Martin lives a fuller life than most Americans who run their SUVs around town with a cell phone stuck in their ear. Here is what he has that they lack—time to reflect, knowledge of the plants and animals with whom he shares the earth, cardiovascular wellness, a strong back, a slow pulse and fitless sleep. Martin’s life is richer not in spite of lacking possessions but precisely because he lacks them.
Pythagoras said that knowledge is to be preferred over possessions because things can be taken from you, but what is in your mind is yours forever.
Of course, he didn’t know about Alzheimer’s, but I think you’ll agree that the point remains valid.
I entered my adobe through the back door and passed the next hour placing calls to the West Coast and the Midwest.
43
Miss Flossie Martin, the Latin teacher at Albuquerque High School, taught us that Caesar said, “Omnia Gallia in tres partes divisa est.” We joked that she had heard him say it.
He could have said the same thing about New Mexico. The plains east of the mountains are culturally and geographically akin to Texas. Most of the rest of the state has an Hispanic culture and a Western landscape.
The third part is Los Alamos.
Los Alamos sprang into existence overnight when Robert Oppenheimer chose it as the research site for the Manhattan Project. He had spent time at a nearby ranch recovering from a mild case of tuberculosis. When he discovered the ranch was for sale, he cried, “Hot dog” and bought it. Naturally, he named it Perro Caliente.
Oppenheimer said the two things he loved most were physics and New Mexico. He thought the views from the high mesa would inspire the scientists brought there to create the first atomic bomb.
Los Alamos is abo
ut as New Mexican as clam chowder. It’s mostly Anglo and mostly well educated. Over eighty percent of the adults are college educated and a third of them have graduate degrees in science or engineering. It’s the only place I know of where you can still buy pocket protectors. Their bookstore with the odd name of Otowi Station sells more science books than romances.
People in Los Alamos who don’t work at the Los Alamos National Labs either serve the people who do or work at nearby Bandelier National Park. Hugo Berdal was in that second group. He had occupied a studio apartment at Mesa View Apartments, which I intended to nose around by pretending to be a prospective renter.

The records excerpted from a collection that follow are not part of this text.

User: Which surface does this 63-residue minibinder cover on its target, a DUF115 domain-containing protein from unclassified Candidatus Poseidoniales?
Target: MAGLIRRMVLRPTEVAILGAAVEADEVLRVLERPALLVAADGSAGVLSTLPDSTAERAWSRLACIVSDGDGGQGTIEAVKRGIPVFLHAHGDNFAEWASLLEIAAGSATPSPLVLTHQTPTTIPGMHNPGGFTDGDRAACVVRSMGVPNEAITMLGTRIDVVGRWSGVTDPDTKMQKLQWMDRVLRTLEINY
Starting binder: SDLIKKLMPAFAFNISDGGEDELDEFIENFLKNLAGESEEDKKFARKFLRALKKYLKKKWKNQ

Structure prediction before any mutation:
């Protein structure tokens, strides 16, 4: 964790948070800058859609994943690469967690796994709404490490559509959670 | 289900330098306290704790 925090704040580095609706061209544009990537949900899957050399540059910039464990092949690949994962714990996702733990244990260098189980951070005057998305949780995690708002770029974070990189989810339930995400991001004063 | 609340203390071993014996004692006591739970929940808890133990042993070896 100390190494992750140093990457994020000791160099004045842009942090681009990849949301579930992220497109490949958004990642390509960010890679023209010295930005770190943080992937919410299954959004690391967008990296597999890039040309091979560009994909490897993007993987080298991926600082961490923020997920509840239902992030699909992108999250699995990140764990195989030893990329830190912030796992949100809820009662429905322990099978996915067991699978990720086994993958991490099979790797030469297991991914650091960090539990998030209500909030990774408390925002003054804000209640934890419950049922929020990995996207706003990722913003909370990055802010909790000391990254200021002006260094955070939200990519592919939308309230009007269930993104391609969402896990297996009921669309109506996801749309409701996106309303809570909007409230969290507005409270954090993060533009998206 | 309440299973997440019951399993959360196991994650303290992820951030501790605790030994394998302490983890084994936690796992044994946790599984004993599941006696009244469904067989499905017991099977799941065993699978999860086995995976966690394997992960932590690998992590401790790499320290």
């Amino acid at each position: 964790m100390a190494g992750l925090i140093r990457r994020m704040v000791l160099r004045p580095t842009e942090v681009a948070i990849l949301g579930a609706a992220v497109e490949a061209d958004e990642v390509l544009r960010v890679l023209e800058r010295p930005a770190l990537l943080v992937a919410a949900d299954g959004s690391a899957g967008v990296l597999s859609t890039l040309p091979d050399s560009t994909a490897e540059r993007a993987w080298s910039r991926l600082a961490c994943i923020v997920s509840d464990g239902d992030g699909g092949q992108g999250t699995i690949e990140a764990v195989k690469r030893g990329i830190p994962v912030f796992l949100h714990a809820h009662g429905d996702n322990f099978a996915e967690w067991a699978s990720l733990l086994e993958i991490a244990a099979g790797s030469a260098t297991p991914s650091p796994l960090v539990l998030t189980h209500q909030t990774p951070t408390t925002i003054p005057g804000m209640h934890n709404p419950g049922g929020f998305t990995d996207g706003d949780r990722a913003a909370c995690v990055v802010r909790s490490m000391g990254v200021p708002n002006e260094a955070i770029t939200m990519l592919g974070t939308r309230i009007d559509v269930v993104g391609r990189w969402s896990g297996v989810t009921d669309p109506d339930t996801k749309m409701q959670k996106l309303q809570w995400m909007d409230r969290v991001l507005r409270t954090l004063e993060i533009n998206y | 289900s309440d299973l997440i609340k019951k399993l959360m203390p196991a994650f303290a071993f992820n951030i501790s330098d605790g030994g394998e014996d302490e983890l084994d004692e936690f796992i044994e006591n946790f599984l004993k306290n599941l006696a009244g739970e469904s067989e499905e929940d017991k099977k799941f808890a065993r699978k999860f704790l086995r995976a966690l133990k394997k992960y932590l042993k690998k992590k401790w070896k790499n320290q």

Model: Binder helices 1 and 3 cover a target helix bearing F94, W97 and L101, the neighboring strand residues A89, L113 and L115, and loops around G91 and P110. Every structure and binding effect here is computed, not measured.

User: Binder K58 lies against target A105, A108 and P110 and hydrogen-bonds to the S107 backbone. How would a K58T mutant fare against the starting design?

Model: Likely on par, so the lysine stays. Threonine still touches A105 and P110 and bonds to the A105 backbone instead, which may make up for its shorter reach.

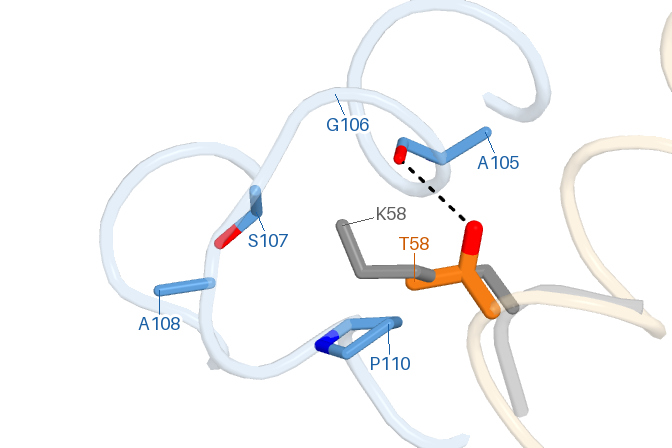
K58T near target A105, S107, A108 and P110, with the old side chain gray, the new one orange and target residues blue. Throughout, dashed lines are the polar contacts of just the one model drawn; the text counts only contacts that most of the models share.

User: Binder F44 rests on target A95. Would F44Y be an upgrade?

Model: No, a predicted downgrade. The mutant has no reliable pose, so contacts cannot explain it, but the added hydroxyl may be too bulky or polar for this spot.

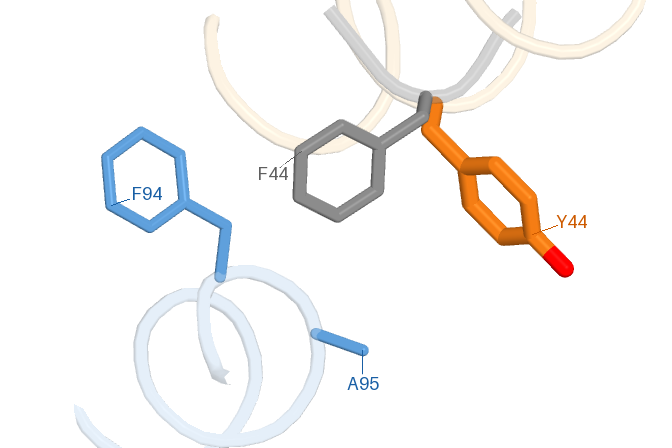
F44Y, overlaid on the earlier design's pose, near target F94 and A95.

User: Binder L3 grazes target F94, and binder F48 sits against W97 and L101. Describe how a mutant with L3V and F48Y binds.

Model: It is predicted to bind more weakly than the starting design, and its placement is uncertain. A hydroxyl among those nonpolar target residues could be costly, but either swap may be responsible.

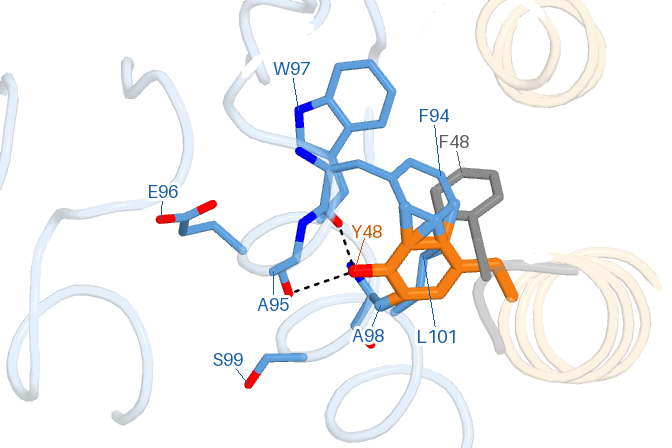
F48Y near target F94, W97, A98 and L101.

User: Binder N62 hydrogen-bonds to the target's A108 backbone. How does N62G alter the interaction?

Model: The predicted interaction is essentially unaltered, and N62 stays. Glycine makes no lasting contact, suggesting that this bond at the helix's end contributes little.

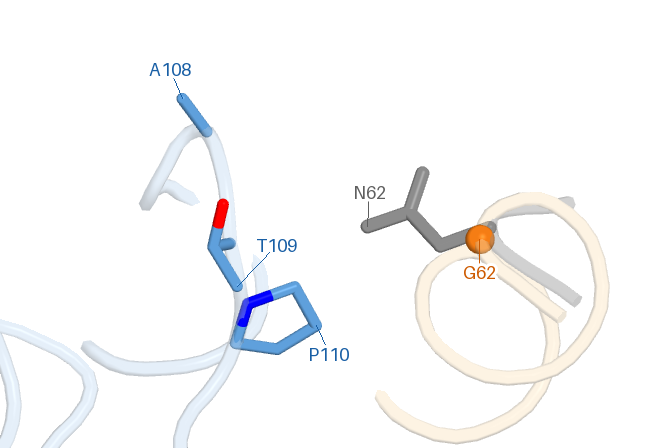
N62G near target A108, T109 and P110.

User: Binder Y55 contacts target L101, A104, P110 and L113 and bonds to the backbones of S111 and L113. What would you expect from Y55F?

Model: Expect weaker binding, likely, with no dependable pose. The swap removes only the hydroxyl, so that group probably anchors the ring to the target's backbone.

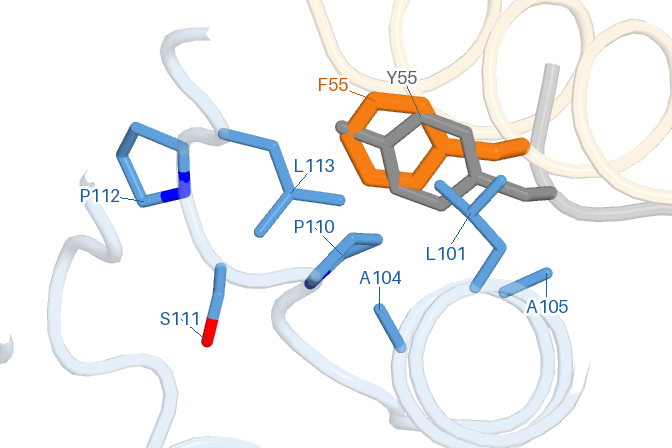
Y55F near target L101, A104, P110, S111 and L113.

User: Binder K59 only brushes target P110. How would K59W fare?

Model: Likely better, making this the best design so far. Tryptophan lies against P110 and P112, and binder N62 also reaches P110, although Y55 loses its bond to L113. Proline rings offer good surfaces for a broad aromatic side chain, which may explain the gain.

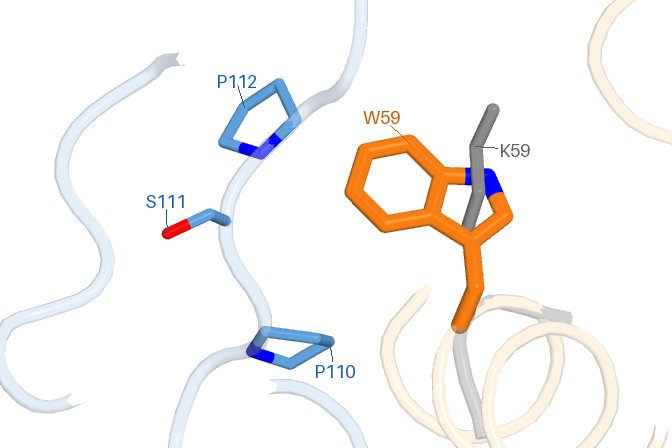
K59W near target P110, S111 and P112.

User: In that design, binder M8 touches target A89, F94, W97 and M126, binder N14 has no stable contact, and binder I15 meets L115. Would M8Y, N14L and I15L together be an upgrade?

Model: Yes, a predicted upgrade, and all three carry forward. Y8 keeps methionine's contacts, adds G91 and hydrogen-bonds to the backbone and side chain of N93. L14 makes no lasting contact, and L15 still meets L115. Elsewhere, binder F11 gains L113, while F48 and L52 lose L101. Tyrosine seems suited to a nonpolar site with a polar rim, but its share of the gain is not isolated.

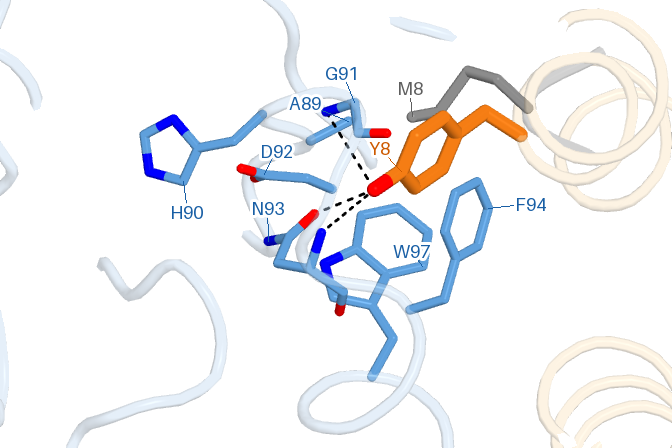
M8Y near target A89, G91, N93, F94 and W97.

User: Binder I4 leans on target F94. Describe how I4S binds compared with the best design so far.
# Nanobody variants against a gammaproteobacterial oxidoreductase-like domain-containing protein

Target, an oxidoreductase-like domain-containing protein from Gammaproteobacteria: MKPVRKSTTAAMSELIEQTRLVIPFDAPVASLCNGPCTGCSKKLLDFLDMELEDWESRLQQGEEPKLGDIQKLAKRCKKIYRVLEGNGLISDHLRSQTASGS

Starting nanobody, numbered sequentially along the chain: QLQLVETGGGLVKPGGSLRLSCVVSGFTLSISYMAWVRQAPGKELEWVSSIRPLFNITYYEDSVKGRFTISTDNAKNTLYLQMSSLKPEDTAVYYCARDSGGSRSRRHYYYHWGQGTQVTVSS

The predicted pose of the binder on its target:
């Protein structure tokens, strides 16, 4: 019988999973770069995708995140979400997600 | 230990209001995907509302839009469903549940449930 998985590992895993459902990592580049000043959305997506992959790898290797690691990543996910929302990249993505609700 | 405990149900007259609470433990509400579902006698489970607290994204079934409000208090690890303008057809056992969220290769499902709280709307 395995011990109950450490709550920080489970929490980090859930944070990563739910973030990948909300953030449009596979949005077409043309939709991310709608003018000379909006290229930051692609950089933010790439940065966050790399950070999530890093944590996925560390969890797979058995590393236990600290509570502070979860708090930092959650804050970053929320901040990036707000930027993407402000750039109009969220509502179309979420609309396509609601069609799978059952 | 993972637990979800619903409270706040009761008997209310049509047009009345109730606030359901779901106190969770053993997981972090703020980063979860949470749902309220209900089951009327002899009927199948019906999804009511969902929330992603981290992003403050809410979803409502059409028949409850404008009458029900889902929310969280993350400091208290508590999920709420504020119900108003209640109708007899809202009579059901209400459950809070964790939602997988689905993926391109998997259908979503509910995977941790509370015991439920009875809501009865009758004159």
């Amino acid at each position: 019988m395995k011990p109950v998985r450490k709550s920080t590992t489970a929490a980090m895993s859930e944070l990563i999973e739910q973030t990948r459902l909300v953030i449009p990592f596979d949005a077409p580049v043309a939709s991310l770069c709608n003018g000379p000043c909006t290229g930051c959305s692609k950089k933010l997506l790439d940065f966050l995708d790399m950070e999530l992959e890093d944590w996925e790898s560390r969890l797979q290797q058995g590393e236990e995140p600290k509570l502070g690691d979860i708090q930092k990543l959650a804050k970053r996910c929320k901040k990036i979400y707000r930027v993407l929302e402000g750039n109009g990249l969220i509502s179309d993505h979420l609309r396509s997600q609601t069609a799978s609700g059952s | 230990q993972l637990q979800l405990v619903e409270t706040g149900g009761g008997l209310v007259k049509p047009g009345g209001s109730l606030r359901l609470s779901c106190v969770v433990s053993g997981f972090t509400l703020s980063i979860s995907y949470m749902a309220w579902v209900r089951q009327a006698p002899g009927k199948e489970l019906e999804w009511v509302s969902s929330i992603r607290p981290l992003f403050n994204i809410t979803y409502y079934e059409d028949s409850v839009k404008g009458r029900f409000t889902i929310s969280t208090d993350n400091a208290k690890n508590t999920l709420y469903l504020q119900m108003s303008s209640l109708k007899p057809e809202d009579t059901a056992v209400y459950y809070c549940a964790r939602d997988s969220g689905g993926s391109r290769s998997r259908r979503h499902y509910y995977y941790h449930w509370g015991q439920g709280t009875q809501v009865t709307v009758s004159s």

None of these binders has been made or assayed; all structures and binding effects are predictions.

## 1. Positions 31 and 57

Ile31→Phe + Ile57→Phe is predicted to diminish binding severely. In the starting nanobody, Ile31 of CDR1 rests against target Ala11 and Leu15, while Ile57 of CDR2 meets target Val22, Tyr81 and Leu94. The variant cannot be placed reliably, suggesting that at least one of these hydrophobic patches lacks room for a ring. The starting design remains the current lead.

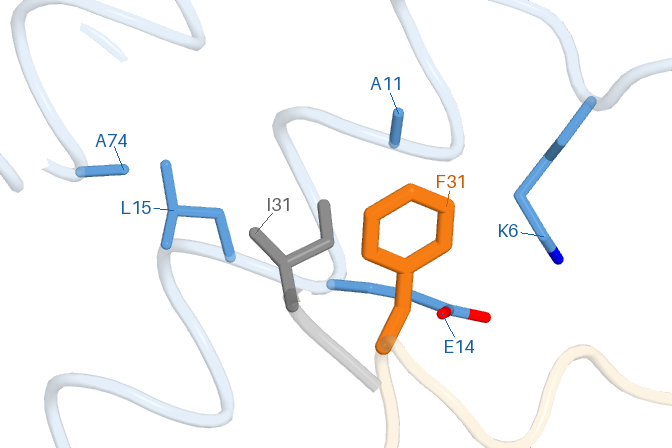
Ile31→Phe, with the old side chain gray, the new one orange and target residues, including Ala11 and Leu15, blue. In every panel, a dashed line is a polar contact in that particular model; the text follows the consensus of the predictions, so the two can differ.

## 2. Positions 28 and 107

The manager was a friendly fellow who laughed at the end of each sentence. He took a key from a set of hooks and said he would be glad to show me the vacancy. He had skin like a camel and shiny yellow hair greased into a pompadour. He was enveloped in a haze of tobacco smoke and wheezed when he talked.
Hugo’s furniture had evidently been purchased with the goal of having no two pieces in the same style. It was a thoroughly depressing place.
“The guy who had the apartment passed away, so it’s still full of his stuff. Hope you’re not superstitious.” He gave a hearty laugh that led to a coughing spasm. Then he lit another cigarette.
I propped open the front door to get some oxygen. Despite the name of the apartment complex, there was no view of a mesa. I went to the back door and opened it. No mesa from that side either, although I did spend a little more time at that door doing something the manager didn’t notice.
As a prospective tenant, I figured I had the right to check out the closet space. There were few civilian clothes and only one uniform. Behind clunky brown shoes and worn cowboy boots was a pair of green felt elfin-like slippers. Go figure.
I wanted to look in the chest of drawers, but that seemed a little pushy. On one side of the room a recliner listed slightly to starboard. On the other side was an unmade bed. Next to the bed was a side table with burn marks and a few girlie magazines.